Sandpile physics - A phenomenological description of stress propagation in granular materials

This work deals with the stress distribution in dry granular media such as sand. As a matter of fact, the granular family is amazingly wide: raw materials used in building, chemical or food industries are made of little grains. Predicting how forces propagate and fluctuate into granular media is then a real and concrete challenge. This goal is not easy to reach. One reason is that the stress distribution is strongly inhomogeneous: the forces applied on a granular system will be supported almost entirely by a fraction of the grains which form chains, or arches. As a consequence, the stress profile beneath a sandpile depends on the way that the pile was built.

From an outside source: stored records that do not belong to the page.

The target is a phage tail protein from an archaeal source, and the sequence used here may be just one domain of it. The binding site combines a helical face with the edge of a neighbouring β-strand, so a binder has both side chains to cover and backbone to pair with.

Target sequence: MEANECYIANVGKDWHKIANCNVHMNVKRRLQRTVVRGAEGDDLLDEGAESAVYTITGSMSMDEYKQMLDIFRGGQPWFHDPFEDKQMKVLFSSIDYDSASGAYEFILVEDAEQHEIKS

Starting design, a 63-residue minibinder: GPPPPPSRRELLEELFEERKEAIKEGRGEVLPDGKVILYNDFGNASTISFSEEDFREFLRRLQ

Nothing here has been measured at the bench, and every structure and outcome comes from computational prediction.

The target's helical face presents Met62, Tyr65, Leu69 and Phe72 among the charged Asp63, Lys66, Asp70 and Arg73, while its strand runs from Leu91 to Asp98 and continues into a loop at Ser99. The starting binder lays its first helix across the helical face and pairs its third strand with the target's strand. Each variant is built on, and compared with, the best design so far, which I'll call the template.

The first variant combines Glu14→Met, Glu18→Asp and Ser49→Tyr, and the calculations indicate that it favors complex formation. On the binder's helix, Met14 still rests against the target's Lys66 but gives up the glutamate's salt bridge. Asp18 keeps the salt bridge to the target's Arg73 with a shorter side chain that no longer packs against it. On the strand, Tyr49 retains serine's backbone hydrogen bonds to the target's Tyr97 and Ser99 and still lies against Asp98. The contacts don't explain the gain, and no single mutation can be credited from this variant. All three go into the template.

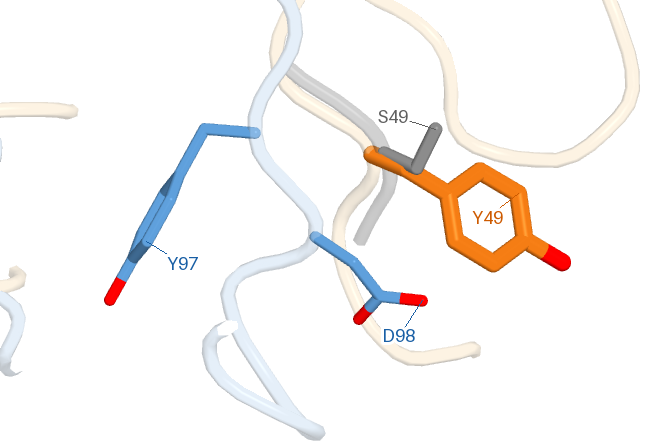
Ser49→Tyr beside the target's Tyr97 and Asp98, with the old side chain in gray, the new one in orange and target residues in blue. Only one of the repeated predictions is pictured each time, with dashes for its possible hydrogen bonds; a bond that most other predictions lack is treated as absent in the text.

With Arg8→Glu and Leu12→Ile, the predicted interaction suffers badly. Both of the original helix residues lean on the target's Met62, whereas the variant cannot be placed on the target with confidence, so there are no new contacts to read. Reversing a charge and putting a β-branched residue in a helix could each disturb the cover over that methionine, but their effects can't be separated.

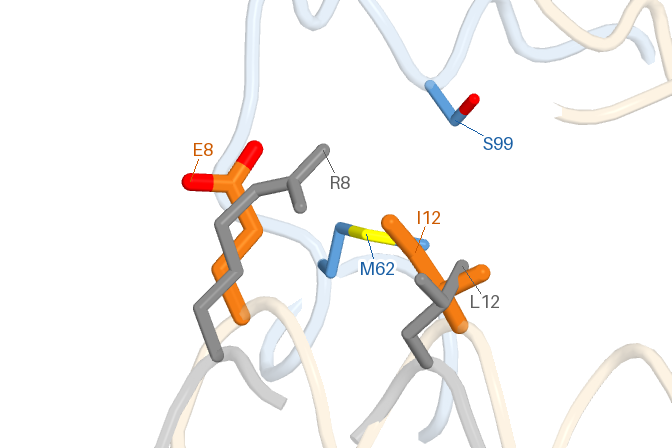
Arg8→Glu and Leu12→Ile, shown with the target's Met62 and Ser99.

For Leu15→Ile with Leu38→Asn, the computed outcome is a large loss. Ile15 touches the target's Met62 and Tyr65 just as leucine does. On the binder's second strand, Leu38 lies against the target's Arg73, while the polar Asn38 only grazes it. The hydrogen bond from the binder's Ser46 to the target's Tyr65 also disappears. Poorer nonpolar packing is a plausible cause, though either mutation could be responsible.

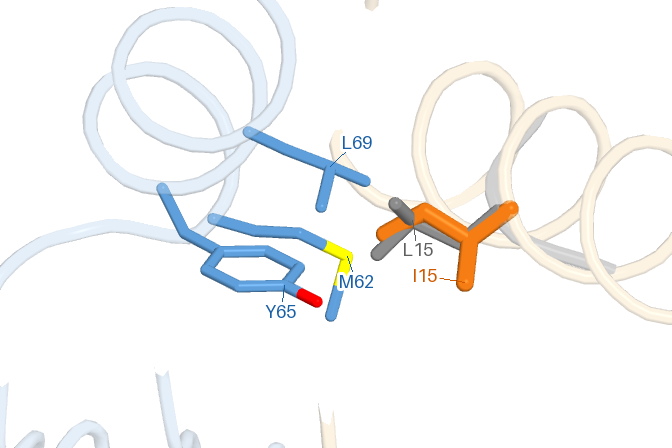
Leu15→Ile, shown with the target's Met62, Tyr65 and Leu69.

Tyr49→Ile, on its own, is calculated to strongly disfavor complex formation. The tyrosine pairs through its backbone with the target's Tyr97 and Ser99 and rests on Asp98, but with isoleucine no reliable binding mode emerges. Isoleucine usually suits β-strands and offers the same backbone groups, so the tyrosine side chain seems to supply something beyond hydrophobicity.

In order to describe quantitatively these effects, we proposed a phenomenological friction relation between arches. The differential equations which come out from this modelling are of hyperbolic type, which means that there exists particular lines for propagation called characteristics. We managed to match these characteristics with arches. These models fit well with experimental data, and can explain for example the dip of pressure observed beneath the apex of a pile made with a hopper. They also significantly improve Janssen's predictions for the silo. We also looked at stress fluctuations, and showed that granular material are intrinsically fragile when subjected to changing external forces or perturbations. This property has been particulary studied within a scalar arching model with which we were able to visualize changes of stress paths and subsequent changes of the stress distribution.